Seit 1997 findet das jährliche Treffen der Landfrauenortsvereine des Wartburgkreises mit dem Landrat statt. Der Einladung von Landrat Dr. Michael Brodführer und der Gleichstellungsbeauftragten des Wartburgkreises, Petra Lehmann, folgten 25 Landfrauen als Vertreterinnen von sieben Ortsverbänden zum Kreistreffen nach Craula.

Die Landfrauen aus dem Norden des Wartburgkreises waren Ende August die Gastgeberinnen für die jährlich stattfindende Veranstaltung.
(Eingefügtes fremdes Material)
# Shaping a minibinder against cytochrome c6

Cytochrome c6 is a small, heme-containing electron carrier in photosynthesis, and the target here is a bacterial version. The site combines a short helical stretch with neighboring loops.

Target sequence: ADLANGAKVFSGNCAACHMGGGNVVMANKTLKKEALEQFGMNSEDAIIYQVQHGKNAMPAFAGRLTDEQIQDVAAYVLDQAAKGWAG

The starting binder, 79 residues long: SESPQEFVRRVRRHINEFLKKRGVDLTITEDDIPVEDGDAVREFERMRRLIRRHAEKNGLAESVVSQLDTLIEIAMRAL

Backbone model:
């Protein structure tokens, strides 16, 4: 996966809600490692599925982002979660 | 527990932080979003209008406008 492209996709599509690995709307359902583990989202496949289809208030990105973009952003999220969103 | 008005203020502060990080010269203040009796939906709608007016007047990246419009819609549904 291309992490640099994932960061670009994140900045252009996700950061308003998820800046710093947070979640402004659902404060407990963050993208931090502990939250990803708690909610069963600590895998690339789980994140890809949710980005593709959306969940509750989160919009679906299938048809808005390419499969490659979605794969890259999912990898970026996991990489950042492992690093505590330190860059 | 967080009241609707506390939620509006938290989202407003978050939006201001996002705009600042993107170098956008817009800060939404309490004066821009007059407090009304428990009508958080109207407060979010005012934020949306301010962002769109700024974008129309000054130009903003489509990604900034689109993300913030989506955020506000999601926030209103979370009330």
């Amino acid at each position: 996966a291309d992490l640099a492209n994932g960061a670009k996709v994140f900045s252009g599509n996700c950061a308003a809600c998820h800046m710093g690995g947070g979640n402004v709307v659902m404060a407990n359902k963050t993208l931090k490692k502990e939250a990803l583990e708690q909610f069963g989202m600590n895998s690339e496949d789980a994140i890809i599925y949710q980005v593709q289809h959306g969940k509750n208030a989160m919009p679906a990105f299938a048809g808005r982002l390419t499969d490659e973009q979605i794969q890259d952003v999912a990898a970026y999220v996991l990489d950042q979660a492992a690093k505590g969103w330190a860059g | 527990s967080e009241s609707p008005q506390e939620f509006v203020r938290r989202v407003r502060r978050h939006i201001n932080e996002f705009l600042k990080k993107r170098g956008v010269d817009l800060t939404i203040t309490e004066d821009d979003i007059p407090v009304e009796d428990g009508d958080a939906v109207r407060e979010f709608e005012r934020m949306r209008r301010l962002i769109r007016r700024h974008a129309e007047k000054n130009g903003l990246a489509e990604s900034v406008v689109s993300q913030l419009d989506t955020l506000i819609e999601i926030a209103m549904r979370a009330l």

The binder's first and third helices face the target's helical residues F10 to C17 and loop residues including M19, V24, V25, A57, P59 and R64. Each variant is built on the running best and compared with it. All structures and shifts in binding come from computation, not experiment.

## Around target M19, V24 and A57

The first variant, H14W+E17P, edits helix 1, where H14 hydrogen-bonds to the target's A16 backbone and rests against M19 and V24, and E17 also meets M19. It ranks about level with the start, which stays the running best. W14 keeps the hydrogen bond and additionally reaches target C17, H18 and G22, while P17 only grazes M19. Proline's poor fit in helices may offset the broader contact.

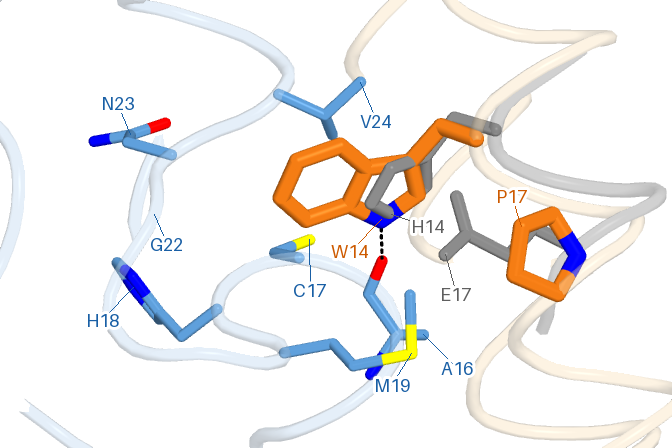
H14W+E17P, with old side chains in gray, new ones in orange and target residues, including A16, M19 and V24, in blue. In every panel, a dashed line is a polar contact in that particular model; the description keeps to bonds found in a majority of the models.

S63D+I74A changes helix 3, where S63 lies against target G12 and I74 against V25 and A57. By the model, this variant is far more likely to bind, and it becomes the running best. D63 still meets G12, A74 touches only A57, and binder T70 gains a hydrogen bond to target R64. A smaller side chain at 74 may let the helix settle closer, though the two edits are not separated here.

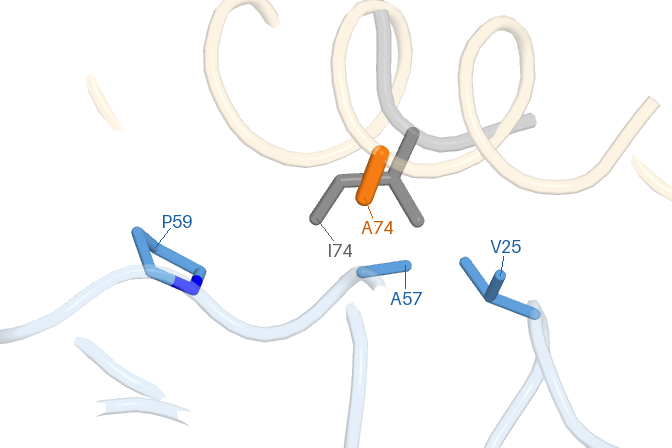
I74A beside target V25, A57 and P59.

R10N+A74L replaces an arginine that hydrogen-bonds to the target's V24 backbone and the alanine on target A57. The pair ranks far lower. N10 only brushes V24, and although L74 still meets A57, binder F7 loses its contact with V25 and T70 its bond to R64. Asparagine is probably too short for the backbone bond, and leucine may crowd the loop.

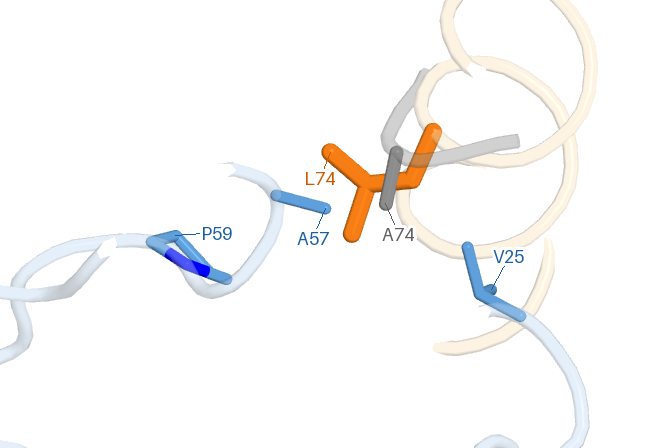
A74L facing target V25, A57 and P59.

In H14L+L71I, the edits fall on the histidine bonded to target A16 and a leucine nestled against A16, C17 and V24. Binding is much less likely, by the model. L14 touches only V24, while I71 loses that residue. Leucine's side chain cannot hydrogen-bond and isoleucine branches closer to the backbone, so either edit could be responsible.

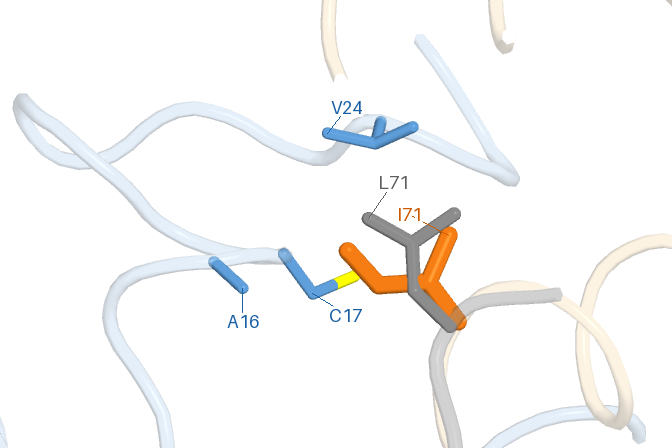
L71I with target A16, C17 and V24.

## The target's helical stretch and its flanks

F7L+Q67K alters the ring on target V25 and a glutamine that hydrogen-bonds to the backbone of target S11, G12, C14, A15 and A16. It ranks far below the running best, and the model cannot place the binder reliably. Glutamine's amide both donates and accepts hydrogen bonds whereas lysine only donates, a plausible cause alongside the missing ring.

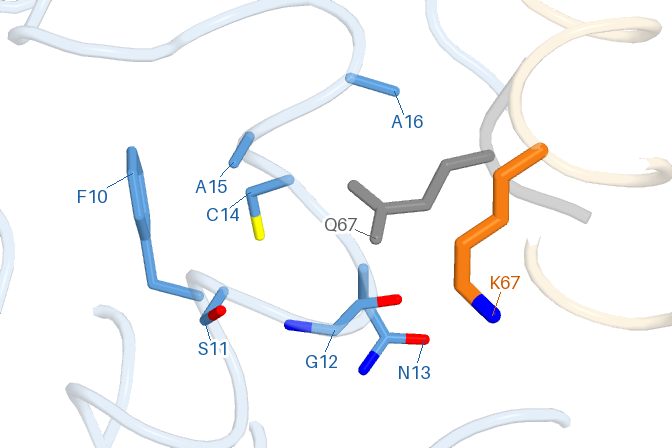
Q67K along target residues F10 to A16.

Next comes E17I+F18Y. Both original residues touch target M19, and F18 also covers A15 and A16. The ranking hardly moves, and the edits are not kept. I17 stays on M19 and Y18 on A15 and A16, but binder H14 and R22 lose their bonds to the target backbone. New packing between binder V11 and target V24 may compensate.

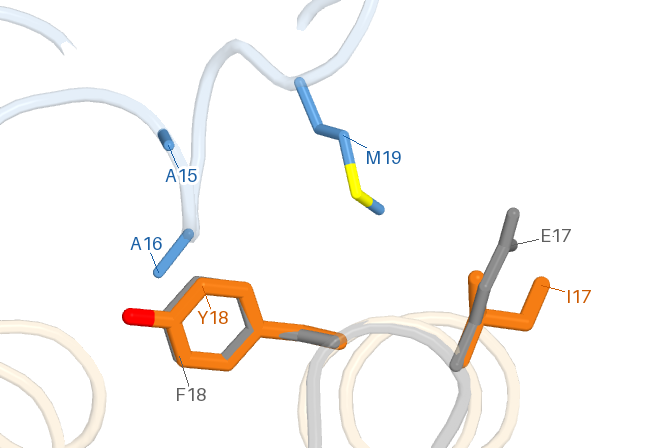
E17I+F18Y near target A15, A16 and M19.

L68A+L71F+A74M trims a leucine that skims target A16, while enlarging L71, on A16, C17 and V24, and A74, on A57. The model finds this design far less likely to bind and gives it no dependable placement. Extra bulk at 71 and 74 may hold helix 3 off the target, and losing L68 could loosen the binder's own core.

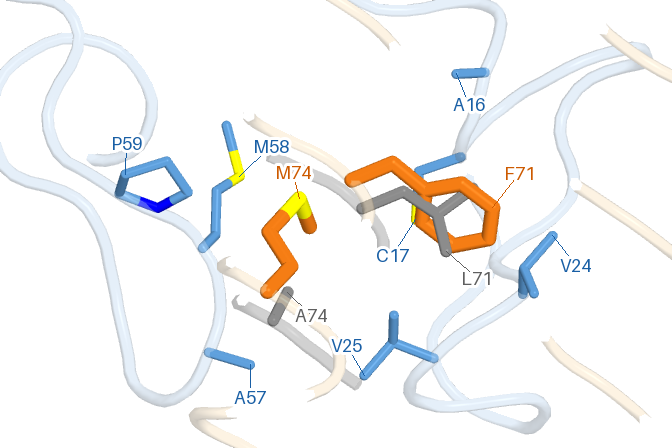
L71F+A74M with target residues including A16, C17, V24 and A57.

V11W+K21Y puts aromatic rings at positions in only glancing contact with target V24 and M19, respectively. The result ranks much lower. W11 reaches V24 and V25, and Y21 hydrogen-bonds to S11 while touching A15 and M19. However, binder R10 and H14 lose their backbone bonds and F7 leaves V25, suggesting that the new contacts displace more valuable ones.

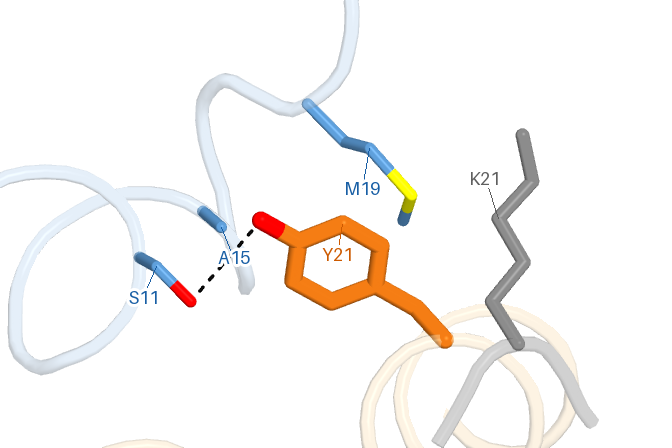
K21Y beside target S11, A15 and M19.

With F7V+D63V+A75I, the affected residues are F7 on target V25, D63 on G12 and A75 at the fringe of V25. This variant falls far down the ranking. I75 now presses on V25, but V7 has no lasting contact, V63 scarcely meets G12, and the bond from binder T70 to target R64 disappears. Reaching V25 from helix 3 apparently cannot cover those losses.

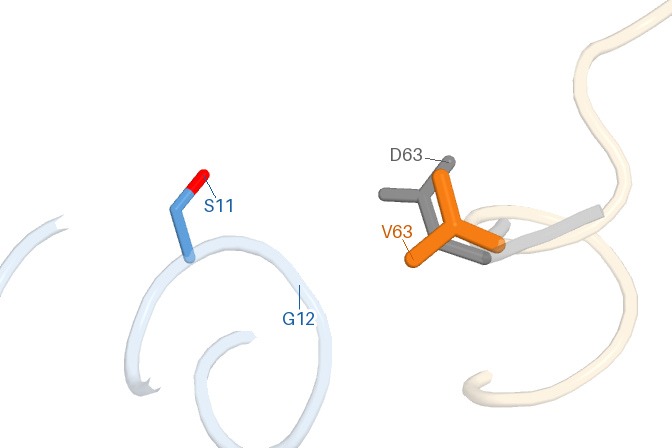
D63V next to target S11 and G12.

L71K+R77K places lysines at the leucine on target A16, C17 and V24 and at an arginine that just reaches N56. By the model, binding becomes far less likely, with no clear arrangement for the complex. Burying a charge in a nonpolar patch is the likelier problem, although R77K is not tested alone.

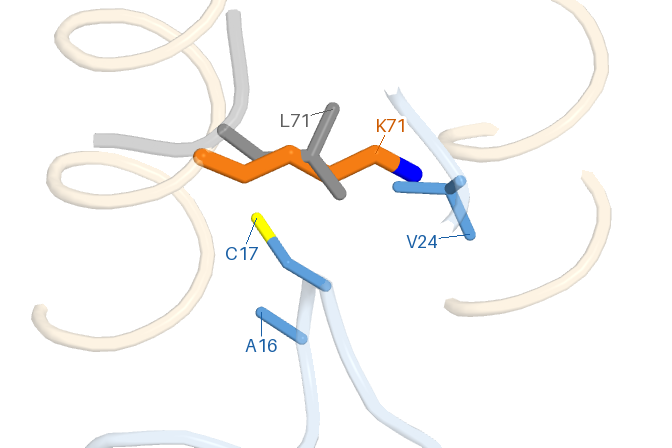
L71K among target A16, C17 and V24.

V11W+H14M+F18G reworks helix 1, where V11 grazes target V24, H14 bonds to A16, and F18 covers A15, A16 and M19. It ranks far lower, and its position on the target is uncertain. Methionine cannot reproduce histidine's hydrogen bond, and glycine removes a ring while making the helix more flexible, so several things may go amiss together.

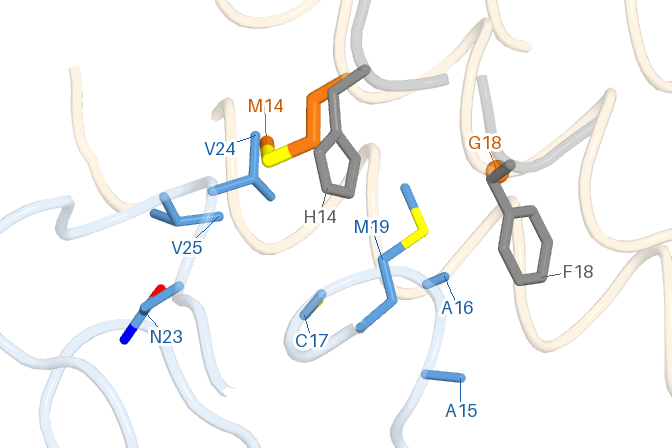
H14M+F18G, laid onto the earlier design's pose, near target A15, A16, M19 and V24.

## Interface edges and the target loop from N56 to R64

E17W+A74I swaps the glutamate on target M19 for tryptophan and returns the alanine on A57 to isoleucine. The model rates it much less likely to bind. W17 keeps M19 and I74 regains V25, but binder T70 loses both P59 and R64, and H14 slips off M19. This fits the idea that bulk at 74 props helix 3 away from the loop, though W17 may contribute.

Sie begrüßten auch die Kreislandfrauenbeauftragte Heike Langguth, Regina Tittmar vom Thüringer Landfrauenverband und den Bürgermeister der Gemeinde Hörselberg-Hainich, Sven Kellner, in ihrer Mitte. Der Ortsverband ist sehr aktiv und wird von Anja Gerstel geleitet. Die Frauen sind für ihr jährlich aufgeführtes Weihnachtsmärchen bekannt, bei dem nicht nur sie selbst auftreten, sondern auch Kindern, Jugendliche und die Ehepartner mitwirken. In diesem Jahr feierten die Landfrauen ihr 30-jähriges Jubiläum. Eigens dazu wurde der bekannte Song „Auf uns“ von Andreas Bourani passend umgetextet und beim diesjährigen Kreistreffen vorgetragen. Großen Applaus bekamen auch die Kinder der Line Dance-Gruppe des Ortes.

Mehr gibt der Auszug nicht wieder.